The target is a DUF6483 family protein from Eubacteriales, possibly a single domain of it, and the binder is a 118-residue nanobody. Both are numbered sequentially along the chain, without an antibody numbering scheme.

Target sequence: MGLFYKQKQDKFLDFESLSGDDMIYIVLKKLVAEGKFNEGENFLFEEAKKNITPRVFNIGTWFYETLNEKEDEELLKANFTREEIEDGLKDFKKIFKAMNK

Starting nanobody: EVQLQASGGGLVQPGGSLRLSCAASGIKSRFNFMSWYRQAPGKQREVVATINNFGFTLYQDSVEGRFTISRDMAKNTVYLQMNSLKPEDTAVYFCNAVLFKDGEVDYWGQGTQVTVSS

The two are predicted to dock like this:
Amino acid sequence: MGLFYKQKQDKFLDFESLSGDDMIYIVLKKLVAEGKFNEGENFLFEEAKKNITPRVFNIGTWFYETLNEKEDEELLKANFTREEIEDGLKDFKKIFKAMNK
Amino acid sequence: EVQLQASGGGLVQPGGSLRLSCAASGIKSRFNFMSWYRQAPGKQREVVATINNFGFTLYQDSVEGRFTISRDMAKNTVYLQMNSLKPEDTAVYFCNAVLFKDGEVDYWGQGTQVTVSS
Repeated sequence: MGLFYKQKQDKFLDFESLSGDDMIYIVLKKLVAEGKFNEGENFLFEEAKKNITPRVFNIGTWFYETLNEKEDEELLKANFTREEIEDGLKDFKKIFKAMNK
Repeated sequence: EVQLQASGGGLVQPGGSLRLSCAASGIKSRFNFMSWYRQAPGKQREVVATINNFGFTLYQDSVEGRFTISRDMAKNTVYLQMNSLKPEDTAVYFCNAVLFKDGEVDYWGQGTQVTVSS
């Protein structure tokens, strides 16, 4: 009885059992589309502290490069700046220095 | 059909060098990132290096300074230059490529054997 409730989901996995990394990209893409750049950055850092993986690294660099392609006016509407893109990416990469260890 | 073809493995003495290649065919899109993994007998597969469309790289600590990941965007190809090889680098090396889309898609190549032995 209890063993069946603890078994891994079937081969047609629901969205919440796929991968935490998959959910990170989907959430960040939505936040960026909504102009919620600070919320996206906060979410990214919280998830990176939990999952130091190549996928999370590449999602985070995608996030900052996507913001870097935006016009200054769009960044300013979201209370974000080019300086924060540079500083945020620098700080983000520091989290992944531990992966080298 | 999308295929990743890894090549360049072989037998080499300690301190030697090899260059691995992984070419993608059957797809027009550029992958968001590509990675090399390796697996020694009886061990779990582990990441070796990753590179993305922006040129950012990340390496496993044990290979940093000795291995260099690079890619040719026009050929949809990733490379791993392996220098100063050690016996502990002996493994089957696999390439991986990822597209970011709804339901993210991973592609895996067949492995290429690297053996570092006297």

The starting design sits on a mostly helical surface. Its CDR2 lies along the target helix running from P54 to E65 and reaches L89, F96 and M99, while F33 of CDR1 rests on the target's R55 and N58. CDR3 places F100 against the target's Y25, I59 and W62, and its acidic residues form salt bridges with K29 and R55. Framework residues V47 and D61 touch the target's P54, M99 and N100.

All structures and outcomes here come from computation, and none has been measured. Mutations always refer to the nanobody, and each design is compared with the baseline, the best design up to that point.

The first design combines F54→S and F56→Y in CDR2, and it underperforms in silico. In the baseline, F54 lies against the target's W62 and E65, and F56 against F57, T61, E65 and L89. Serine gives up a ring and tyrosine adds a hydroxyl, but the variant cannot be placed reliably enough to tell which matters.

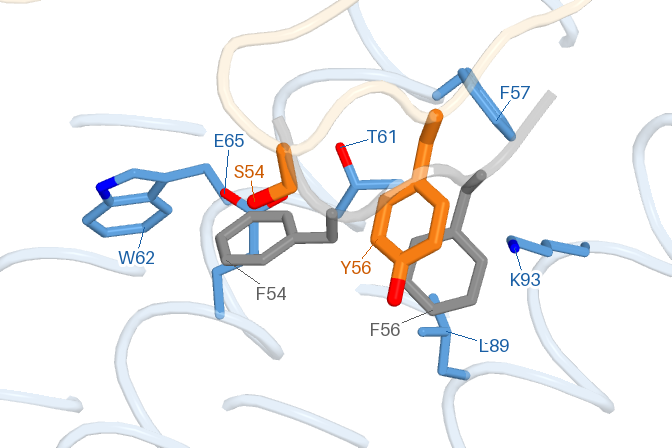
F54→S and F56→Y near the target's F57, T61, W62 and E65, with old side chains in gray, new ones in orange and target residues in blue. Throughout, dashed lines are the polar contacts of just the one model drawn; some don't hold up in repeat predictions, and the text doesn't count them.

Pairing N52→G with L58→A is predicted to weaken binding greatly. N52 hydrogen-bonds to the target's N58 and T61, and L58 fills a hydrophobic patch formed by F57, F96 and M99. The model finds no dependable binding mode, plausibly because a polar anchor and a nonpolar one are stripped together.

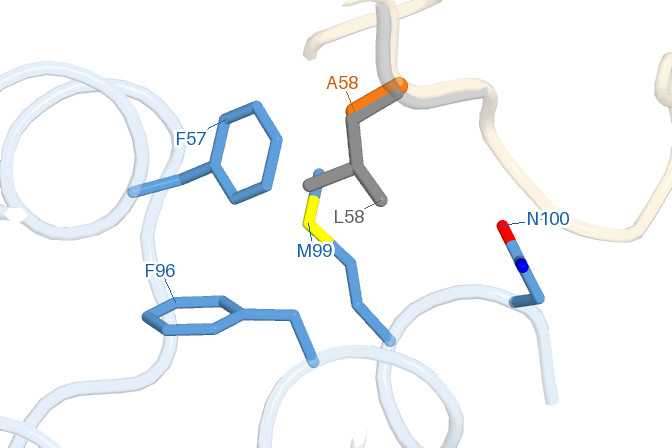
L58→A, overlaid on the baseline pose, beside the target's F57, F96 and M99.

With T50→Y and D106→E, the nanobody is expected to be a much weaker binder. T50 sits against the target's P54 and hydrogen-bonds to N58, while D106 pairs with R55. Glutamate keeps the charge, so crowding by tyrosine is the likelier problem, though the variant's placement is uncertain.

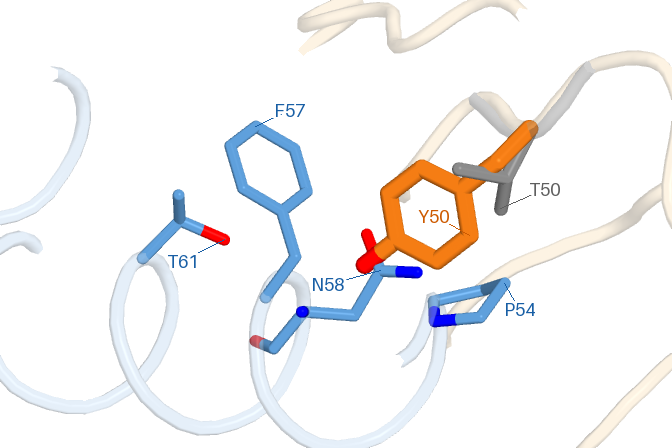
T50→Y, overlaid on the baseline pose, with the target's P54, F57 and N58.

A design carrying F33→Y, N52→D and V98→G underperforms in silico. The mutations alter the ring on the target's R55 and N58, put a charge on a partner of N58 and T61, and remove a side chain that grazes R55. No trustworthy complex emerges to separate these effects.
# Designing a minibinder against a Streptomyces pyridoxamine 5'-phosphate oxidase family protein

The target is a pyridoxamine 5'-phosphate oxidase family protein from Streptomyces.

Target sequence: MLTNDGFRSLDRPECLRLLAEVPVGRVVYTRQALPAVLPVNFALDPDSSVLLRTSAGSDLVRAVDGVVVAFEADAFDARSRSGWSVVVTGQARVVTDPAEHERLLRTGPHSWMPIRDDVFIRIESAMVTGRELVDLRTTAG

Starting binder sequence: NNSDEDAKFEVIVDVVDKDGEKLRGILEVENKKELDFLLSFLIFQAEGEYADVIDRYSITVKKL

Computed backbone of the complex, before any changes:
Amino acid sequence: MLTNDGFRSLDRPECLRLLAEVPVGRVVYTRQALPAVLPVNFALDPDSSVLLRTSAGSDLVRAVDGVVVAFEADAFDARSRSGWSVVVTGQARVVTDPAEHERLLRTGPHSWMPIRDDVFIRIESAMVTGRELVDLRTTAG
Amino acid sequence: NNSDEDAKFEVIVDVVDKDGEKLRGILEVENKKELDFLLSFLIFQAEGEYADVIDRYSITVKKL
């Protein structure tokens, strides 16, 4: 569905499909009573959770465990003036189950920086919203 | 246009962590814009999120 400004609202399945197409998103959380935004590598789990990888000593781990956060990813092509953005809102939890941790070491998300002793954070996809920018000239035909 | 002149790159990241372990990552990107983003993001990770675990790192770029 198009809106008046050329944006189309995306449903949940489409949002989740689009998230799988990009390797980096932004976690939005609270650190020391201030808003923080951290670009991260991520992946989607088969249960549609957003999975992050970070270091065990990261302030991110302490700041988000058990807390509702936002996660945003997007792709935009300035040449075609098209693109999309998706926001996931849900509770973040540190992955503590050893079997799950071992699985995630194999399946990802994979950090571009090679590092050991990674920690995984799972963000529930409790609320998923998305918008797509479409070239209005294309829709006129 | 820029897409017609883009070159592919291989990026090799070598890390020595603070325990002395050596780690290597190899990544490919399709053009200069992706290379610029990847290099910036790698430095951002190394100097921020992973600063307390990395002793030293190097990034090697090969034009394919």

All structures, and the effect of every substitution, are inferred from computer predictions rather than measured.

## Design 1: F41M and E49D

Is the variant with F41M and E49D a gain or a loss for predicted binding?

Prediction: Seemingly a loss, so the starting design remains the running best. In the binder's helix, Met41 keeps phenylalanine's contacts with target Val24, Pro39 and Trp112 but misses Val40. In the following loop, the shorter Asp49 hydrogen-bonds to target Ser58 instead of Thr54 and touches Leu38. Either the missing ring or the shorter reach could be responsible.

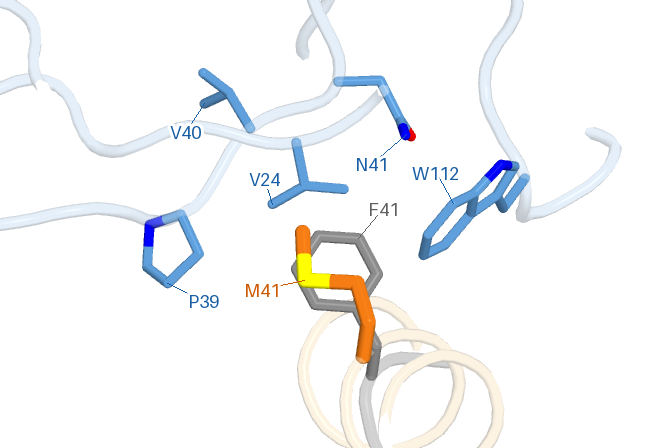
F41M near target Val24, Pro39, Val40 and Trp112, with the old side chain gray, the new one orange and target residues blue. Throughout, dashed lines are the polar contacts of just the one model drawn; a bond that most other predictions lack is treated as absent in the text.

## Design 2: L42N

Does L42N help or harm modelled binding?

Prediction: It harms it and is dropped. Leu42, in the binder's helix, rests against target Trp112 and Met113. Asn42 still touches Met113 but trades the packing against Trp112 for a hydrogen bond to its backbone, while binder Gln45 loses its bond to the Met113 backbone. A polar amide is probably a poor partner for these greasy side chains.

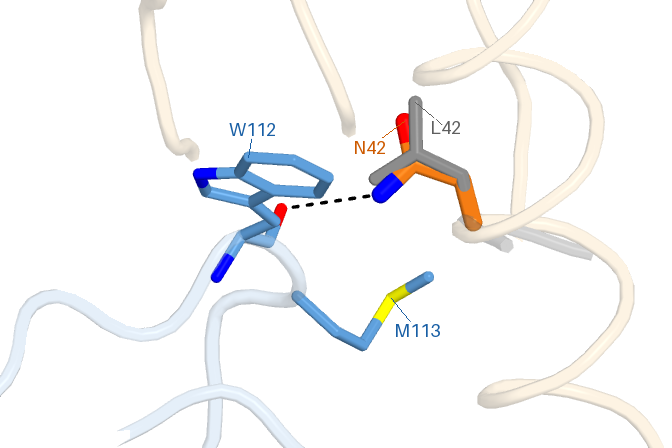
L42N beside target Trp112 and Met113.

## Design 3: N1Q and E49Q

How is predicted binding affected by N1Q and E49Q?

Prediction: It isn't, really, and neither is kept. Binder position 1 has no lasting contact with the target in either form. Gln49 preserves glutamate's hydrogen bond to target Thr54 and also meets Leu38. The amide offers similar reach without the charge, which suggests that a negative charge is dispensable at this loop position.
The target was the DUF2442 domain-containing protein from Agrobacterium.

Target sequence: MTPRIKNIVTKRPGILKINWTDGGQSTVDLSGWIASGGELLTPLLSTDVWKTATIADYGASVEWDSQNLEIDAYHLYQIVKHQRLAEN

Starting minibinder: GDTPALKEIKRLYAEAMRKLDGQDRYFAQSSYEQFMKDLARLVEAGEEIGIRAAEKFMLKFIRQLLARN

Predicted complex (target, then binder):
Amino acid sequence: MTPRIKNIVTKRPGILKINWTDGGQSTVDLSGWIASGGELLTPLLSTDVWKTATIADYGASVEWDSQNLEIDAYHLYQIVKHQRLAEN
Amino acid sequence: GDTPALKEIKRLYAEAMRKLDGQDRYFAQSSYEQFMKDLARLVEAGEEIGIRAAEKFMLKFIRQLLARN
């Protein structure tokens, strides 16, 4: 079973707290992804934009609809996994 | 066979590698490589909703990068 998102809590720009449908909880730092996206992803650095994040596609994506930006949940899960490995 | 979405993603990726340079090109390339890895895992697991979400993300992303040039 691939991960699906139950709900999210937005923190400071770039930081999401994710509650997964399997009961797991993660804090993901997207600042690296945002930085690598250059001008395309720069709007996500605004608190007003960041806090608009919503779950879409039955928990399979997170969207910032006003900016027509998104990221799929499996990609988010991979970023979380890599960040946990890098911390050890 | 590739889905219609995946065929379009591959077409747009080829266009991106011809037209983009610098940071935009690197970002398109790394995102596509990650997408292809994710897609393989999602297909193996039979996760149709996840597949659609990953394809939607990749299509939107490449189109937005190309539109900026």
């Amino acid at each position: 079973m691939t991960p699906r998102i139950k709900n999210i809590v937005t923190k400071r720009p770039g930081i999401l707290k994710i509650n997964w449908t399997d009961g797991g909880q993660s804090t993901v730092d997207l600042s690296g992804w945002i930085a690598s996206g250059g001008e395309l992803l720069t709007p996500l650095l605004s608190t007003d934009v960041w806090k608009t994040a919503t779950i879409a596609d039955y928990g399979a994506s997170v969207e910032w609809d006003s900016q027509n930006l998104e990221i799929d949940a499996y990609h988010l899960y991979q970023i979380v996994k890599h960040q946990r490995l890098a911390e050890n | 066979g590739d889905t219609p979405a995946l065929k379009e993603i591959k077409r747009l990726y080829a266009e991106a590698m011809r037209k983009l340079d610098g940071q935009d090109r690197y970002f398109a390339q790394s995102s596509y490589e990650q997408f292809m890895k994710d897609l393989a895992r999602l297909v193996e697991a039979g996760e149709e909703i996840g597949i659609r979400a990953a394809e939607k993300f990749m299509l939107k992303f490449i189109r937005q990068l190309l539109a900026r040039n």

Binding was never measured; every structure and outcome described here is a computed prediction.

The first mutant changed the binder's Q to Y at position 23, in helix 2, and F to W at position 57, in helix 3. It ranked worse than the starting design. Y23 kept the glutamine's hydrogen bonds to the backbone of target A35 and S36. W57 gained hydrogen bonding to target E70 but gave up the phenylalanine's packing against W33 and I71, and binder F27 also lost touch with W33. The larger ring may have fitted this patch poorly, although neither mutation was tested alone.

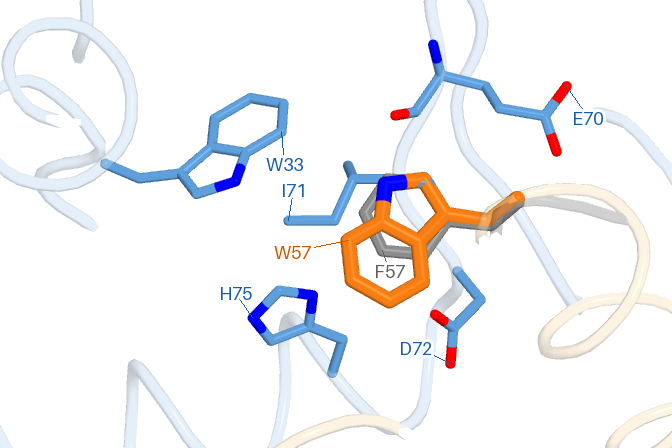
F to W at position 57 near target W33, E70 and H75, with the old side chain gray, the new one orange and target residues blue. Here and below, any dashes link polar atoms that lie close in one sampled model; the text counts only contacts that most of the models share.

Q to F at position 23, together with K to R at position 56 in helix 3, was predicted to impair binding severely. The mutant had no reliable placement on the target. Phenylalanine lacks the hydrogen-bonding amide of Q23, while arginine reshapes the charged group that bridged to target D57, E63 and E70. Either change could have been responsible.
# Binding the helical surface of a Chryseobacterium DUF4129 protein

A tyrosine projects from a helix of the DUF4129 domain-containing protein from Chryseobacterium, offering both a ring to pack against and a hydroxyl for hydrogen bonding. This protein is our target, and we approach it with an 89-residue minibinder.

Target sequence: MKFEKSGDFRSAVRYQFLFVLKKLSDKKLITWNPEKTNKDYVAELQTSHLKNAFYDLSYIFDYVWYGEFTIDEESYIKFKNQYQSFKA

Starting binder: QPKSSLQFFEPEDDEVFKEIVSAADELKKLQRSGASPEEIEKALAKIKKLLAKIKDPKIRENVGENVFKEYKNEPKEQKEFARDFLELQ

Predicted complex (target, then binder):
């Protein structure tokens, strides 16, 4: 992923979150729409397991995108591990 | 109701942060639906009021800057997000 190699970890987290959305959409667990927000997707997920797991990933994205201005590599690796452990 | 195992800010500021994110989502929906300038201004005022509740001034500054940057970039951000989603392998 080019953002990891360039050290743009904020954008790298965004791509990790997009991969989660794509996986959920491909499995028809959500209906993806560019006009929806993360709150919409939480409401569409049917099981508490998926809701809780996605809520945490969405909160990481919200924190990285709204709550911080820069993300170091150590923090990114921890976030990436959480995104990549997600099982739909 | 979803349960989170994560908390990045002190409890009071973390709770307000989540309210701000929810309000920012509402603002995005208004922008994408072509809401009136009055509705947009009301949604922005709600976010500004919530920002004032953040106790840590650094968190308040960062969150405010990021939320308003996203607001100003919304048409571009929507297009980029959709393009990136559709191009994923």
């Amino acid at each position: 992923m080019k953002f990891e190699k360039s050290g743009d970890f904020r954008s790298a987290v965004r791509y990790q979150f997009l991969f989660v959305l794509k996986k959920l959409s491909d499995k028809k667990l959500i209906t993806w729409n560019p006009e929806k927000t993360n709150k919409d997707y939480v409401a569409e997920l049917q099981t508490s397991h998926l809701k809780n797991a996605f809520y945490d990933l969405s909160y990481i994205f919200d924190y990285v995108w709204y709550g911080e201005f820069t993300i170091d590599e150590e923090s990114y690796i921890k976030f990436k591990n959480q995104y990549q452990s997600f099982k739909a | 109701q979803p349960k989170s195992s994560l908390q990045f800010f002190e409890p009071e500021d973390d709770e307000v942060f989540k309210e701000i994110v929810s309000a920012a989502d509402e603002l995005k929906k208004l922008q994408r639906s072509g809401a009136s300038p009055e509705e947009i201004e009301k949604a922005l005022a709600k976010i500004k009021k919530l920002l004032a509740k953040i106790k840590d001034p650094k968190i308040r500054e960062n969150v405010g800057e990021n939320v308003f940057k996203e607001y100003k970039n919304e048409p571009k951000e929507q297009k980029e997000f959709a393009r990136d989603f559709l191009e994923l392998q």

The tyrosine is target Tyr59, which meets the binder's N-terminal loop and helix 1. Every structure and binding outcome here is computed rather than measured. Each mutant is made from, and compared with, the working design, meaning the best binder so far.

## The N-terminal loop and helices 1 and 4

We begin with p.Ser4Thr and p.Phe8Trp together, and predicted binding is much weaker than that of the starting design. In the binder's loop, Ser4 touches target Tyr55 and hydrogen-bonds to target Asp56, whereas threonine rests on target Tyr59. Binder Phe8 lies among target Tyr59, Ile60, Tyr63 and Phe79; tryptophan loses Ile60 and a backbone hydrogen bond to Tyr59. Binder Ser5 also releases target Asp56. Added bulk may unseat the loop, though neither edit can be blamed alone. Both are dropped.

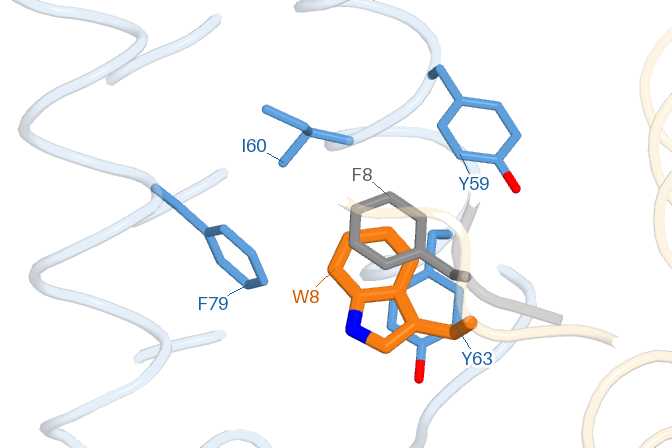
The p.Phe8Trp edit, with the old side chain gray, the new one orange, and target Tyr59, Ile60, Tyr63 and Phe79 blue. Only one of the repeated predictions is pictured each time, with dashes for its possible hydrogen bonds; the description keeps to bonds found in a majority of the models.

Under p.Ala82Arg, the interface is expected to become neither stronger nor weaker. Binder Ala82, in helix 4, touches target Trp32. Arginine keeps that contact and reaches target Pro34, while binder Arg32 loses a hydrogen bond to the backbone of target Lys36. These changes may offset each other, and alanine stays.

######

- [ACTIVITY]: After reading the records above, work out how many lines contain "Streptomyces" and give that number only.

- [RESULT OF THE TASK]: 2